To drift with every passion till my soul Is a stringed lute on which all winds can play.

America: 1882

Aestheticism was sufficiently in vogue to be caricatured by Gilbert and Sullivan in Patience (1881). Richard D'Oyly Carte, an English Impressario, invited Wilde on a lecture tour of North America, simultaneously priming the pump for the U.S. tour of Patience and selling the most charming English aesthete to the American public. Wilde arrived on 3 January 1882 aboard the SS Arizona and criss-crossed the country on a gruelling schedule, lecturing in a new town every few days.[Notes 2] Originally planned to last four months, it was continued for over a year due to the commercial success. Wilde sought to juxtapose the beauty he saw in art onto daily life.[41] This was a practical as well as philosophical project: in Oxford he had surrounded himself with blue china and lilies, now one of his lectures was on interior design. When asked to explain reports that he had paraded down Piccadilly in London carrying a lily, long hair flowing, Wilde replied, "It's not whether I did it or not that's important, but whether people believed I did it".[41] Wilde believed that the artist should hold forth higher ideals, and that pleasure and beauty would replace utilitarian ethics.[42]
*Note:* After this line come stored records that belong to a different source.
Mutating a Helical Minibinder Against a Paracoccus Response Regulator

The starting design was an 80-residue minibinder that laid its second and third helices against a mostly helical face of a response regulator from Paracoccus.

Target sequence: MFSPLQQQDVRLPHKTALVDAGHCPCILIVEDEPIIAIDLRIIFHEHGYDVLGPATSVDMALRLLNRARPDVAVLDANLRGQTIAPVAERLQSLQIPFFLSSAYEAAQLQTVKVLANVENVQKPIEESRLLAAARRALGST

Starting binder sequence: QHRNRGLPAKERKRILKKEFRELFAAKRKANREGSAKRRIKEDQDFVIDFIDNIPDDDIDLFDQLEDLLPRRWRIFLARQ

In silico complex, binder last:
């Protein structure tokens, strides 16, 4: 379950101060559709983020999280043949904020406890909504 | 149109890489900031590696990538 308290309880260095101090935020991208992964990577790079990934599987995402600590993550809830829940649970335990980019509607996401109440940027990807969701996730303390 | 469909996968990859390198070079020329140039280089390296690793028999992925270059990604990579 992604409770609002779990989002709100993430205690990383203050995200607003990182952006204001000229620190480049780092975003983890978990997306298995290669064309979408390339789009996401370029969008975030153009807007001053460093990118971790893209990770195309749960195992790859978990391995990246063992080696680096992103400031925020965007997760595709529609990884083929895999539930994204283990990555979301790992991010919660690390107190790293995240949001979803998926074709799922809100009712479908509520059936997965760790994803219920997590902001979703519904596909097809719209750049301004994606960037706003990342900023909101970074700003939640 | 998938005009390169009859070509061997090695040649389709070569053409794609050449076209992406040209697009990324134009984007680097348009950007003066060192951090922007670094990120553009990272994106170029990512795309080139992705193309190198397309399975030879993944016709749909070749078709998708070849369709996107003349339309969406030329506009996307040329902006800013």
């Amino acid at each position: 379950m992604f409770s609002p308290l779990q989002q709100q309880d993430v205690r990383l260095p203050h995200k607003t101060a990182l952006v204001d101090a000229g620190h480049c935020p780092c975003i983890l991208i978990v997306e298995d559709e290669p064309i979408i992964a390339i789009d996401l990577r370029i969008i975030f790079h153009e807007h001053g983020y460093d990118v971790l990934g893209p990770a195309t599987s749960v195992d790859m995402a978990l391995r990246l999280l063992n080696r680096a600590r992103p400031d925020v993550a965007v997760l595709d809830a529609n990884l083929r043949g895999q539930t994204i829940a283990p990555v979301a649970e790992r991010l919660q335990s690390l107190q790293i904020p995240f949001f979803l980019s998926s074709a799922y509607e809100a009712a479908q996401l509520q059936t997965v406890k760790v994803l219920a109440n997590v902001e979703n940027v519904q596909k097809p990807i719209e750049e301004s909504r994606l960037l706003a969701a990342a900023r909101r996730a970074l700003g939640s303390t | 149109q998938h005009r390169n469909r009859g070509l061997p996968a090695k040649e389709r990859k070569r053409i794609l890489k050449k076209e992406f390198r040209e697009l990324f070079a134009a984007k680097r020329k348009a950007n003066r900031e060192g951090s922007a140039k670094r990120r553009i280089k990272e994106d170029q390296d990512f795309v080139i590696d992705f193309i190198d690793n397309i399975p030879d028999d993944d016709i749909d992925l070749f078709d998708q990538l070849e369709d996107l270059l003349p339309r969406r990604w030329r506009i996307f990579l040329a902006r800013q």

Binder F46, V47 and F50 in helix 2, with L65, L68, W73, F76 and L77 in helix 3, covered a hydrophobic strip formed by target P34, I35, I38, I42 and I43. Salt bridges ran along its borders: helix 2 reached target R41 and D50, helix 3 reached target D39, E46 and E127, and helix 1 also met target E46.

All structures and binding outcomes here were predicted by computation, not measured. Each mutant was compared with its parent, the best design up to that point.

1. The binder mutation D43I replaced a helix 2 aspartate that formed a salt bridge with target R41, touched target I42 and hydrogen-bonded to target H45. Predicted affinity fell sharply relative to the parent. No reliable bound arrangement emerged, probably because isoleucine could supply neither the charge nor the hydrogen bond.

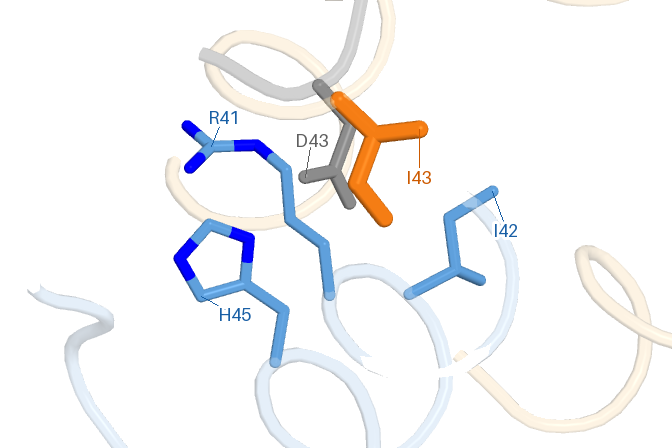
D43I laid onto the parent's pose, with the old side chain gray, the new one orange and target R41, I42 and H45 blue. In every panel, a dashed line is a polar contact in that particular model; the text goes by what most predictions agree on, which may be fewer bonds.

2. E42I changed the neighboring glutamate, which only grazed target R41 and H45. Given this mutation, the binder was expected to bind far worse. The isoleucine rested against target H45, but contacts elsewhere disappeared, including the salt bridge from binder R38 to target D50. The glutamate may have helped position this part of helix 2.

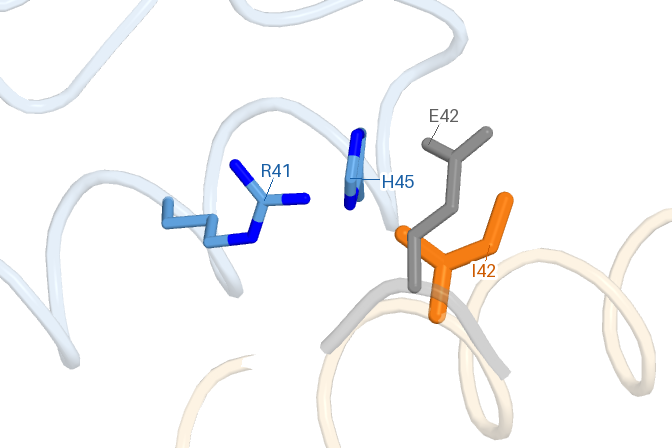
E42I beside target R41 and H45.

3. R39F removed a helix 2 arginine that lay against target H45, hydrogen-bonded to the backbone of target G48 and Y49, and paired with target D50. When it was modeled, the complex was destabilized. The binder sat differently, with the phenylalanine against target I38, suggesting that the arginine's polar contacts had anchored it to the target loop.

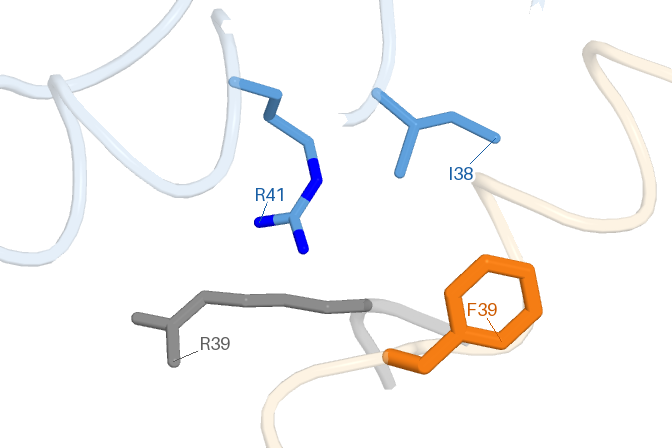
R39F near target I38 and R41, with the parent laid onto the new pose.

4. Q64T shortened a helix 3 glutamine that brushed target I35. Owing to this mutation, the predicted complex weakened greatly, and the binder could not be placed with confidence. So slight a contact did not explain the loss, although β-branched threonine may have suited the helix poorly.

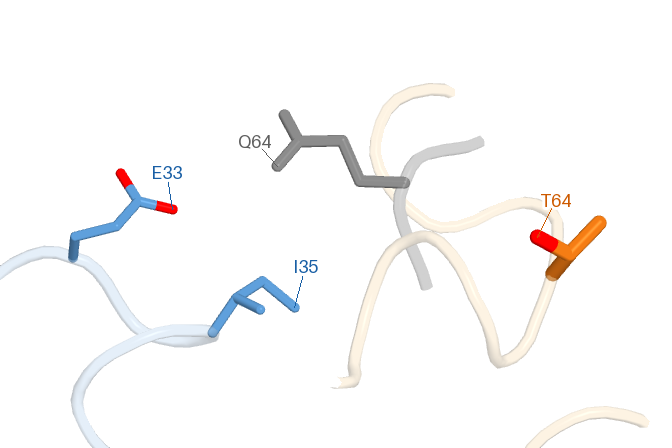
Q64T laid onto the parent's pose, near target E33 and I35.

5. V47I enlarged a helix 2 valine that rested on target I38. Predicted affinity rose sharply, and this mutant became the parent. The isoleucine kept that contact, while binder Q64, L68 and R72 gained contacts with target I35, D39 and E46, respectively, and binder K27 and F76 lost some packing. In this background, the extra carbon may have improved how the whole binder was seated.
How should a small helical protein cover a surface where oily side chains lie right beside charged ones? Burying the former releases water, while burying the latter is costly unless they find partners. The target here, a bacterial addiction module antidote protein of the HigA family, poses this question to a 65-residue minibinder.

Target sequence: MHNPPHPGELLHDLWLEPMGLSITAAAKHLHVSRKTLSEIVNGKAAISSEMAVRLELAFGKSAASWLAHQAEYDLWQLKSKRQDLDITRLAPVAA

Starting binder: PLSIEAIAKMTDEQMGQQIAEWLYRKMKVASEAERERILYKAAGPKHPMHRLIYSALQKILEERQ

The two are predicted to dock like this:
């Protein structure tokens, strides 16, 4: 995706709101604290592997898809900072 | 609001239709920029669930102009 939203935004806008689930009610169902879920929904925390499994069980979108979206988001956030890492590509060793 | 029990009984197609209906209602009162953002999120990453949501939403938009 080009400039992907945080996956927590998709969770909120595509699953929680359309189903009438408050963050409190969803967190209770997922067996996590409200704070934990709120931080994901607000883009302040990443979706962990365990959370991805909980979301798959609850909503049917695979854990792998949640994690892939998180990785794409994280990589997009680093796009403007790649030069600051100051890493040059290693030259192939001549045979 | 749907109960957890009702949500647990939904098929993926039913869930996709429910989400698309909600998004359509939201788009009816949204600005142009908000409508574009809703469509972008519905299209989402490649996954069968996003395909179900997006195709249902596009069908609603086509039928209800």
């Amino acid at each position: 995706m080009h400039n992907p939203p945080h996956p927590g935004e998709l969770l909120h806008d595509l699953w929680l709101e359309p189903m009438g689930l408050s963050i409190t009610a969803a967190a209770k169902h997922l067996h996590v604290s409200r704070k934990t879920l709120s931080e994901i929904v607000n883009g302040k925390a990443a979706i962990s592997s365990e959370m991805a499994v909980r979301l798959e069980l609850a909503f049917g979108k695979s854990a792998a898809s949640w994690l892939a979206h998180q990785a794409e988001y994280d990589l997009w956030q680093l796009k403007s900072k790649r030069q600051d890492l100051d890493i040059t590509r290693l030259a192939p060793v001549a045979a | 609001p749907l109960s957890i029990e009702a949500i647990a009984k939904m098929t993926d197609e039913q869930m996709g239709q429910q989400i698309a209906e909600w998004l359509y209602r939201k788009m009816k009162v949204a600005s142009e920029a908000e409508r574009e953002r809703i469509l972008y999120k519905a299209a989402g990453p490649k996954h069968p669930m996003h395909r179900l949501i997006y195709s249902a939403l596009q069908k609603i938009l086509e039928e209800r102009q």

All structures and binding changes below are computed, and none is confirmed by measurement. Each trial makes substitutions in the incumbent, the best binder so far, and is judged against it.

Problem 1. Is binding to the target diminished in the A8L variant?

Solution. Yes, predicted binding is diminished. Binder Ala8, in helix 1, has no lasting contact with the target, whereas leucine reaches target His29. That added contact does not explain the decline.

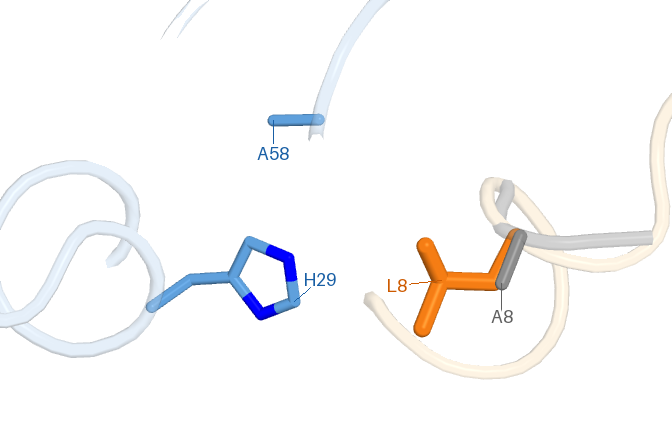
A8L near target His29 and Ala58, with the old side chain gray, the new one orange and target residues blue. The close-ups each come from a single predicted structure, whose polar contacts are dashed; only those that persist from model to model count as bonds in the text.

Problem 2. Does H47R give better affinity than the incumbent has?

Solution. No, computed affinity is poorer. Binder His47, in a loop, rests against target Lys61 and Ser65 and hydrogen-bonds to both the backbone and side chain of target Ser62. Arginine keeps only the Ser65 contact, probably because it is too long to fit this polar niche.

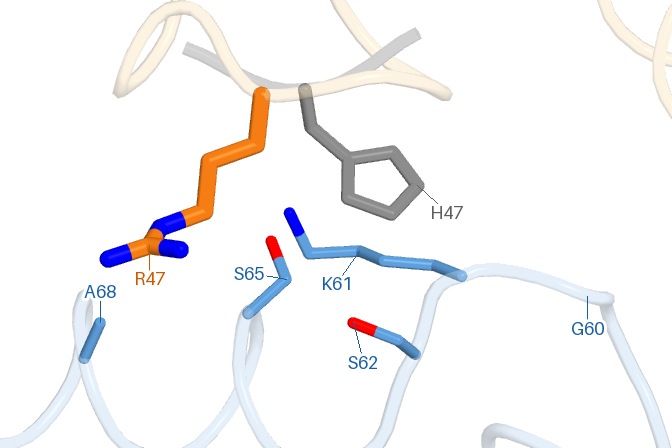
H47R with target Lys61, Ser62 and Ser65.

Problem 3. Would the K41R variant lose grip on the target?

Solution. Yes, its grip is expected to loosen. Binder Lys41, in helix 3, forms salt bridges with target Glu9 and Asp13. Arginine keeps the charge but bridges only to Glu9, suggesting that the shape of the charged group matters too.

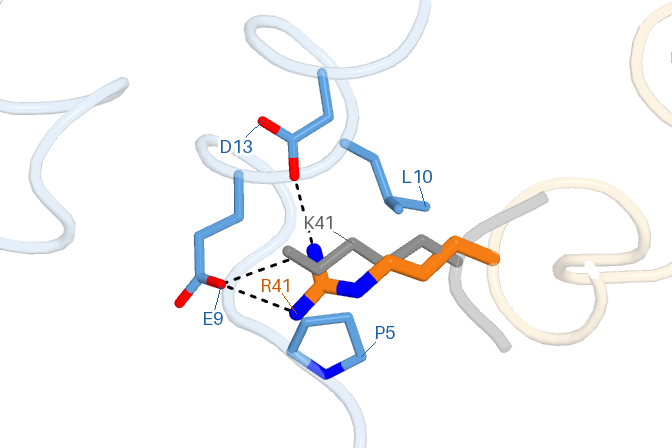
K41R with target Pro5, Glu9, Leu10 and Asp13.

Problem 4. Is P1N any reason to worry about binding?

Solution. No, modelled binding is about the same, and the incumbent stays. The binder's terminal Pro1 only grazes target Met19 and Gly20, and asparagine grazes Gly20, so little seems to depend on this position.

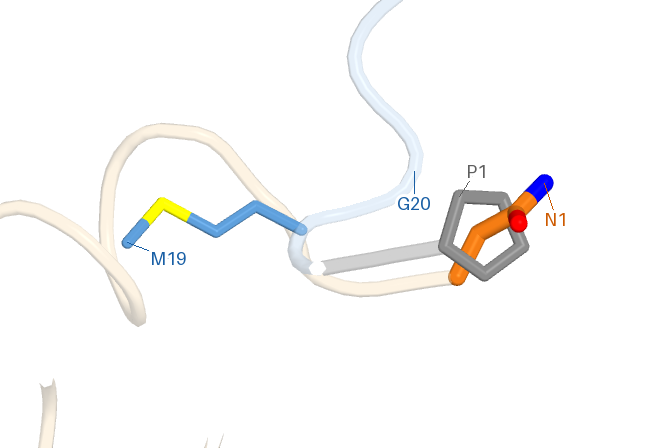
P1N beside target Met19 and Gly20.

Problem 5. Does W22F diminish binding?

Wilde and aestheticism were both mercilessly caricatured and criticised in the press, Springfield Republican, for instance, commented on Wilde's behaviour during his visit to Boston to lecture on aestheticism, suggesting that Wilde's conduct was more of a bid for notoriety rather than a devotion to beauty and the aesthetic. T.W. Higginson, a cleric and abolitionist, wrote in "Unmanly Manhood" of his general concern that Wilde, "whose only distinction is that he has written a thin volume of very mediocre verse", would improperly influence the behaviour of men and women.[43] Though his press reception was hostile, Wilde was well received in diverse settings across America; he drank whiskey with miners in Leadville, Colorado and was fêted at the most fashionable salons in every city he visited.[44]